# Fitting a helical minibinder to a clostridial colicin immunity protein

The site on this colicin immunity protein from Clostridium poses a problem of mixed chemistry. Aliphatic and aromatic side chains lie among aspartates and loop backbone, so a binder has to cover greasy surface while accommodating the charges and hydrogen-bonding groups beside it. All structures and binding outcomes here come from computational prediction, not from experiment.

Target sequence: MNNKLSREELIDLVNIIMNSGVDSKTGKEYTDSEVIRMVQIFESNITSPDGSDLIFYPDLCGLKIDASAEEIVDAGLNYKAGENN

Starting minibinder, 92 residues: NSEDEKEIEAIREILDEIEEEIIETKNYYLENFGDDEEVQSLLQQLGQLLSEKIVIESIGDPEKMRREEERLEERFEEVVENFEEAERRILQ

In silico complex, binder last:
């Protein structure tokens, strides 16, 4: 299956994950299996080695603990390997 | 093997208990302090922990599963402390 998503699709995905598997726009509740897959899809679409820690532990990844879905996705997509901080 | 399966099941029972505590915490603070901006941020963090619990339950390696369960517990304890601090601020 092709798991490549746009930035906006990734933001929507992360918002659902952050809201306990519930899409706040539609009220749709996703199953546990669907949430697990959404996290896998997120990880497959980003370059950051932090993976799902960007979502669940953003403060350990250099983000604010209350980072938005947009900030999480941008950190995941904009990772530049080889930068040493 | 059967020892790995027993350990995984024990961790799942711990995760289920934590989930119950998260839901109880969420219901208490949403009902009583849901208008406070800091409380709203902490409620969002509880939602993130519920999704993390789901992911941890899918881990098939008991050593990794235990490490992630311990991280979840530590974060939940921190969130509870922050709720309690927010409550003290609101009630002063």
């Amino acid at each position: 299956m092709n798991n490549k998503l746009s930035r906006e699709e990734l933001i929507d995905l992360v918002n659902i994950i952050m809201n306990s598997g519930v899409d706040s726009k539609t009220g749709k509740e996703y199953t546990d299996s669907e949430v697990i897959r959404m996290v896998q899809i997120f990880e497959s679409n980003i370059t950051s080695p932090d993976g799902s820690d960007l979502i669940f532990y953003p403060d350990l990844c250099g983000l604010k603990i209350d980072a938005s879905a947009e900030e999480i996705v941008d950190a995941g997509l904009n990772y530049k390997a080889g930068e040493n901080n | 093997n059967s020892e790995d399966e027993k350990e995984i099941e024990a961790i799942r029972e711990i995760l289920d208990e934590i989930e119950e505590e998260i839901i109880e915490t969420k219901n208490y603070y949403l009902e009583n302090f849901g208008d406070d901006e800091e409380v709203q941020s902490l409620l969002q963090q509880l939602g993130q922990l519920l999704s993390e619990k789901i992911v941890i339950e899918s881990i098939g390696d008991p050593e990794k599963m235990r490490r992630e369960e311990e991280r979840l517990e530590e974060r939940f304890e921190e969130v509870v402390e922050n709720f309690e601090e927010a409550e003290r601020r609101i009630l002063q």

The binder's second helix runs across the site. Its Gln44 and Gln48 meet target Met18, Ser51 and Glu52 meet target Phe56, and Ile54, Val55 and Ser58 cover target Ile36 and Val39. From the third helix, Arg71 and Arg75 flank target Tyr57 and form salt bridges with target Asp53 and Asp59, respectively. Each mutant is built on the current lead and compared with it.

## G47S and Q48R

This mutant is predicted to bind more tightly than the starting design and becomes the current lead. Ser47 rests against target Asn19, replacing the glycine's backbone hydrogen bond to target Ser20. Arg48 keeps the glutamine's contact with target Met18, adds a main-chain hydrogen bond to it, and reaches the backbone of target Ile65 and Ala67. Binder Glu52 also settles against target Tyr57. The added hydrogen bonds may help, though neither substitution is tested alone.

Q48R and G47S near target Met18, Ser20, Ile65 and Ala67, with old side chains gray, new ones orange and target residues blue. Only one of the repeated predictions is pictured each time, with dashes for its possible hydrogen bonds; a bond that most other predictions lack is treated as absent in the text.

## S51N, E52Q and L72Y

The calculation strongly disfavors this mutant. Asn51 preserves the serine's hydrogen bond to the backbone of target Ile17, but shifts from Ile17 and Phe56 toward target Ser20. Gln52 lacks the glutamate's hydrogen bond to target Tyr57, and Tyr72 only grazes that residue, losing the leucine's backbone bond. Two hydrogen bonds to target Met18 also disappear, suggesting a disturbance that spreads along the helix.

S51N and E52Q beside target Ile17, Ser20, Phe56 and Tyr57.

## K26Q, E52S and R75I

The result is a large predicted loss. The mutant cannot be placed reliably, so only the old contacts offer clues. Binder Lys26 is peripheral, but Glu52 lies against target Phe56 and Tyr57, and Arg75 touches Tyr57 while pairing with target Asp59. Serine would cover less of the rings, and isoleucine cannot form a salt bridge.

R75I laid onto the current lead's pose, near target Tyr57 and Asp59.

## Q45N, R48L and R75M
_ _ _ _ _
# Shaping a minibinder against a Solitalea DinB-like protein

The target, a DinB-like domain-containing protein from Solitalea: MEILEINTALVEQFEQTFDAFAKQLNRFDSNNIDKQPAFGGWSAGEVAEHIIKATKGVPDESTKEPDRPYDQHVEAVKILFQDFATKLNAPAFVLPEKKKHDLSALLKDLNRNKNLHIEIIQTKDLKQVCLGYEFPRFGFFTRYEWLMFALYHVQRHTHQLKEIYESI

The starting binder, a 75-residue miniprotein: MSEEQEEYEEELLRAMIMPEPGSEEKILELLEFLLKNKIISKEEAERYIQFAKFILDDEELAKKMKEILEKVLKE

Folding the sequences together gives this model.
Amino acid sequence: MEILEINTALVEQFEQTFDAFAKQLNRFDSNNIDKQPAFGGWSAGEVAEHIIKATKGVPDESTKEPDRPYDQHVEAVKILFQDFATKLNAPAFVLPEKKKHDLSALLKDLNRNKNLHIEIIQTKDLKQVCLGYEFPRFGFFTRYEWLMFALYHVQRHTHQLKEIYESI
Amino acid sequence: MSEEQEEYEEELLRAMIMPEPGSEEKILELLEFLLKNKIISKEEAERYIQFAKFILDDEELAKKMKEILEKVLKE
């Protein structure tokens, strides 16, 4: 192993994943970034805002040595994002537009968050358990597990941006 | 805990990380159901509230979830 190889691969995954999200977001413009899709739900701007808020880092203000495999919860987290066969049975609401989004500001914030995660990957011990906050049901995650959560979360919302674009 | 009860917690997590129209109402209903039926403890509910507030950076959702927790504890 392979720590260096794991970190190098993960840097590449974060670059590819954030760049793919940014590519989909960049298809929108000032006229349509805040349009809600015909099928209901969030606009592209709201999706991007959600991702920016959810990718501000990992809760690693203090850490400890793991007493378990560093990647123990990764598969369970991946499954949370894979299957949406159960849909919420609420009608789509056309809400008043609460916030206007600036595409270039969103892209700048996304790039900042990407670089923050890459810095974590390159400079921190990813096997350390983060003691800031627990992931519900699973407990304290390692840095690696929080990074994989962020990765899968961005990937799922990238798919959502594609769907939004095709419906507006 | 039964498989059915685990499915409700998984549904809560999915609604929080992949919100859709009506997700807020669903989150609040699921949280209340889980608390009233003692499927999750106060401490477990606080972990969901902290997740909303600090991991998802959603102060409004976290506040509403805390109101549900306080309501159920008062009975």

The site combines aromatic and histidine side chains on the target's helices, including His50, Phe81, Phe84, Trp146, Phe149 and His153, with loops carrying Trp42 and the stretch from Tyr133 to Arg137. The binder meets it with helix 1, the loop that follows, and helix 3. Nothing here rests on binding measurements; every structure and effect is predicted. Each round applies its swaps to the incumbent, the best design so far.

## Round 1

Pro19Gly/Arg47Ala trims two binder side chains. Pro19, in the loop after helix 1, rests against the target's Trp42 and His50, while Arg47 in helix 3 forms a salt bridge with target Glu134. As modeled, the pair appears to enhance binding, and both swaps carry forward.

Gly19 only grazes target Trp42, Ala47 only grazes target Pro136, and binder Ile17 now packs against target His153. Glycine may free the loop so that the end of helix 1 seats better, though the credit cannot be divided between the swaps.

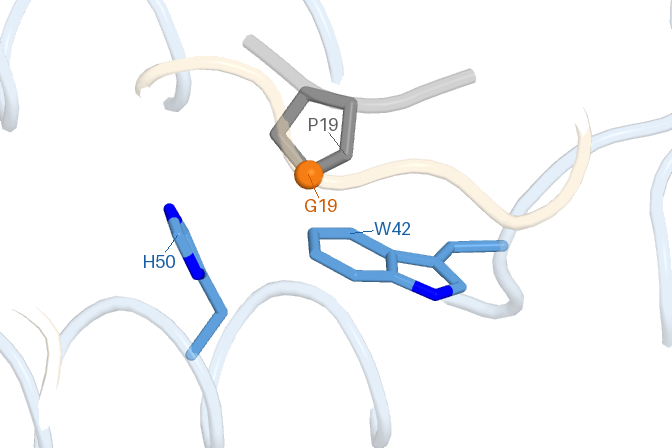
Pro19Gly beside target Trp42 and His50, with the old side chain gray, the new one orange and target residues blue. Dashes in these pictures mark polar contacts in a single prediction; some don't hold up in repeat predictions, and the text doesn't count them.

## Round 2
_ _ _ _ _
Problem to solve: What you give back should be exactly the lines of the data above from the line with "The binder's second" through the line with "## G47S and Q48R", both of those included, and nothing more.

Reply to the task:
The binder's second helix runs across the site. Its Gln44 and Gln48 meet target Met18, Ser51 and Glu52 meet target Phe56, and Ile54, Val55 and Ser58 cover target Ile36 and Val39. From the third helix, Arg71 and Arg75 flank target Tyr57 and form salt bridges with target Asp53 and Asp59, respectively. Each mutant is built on the current lead and compared with it.

## G47S and Q48R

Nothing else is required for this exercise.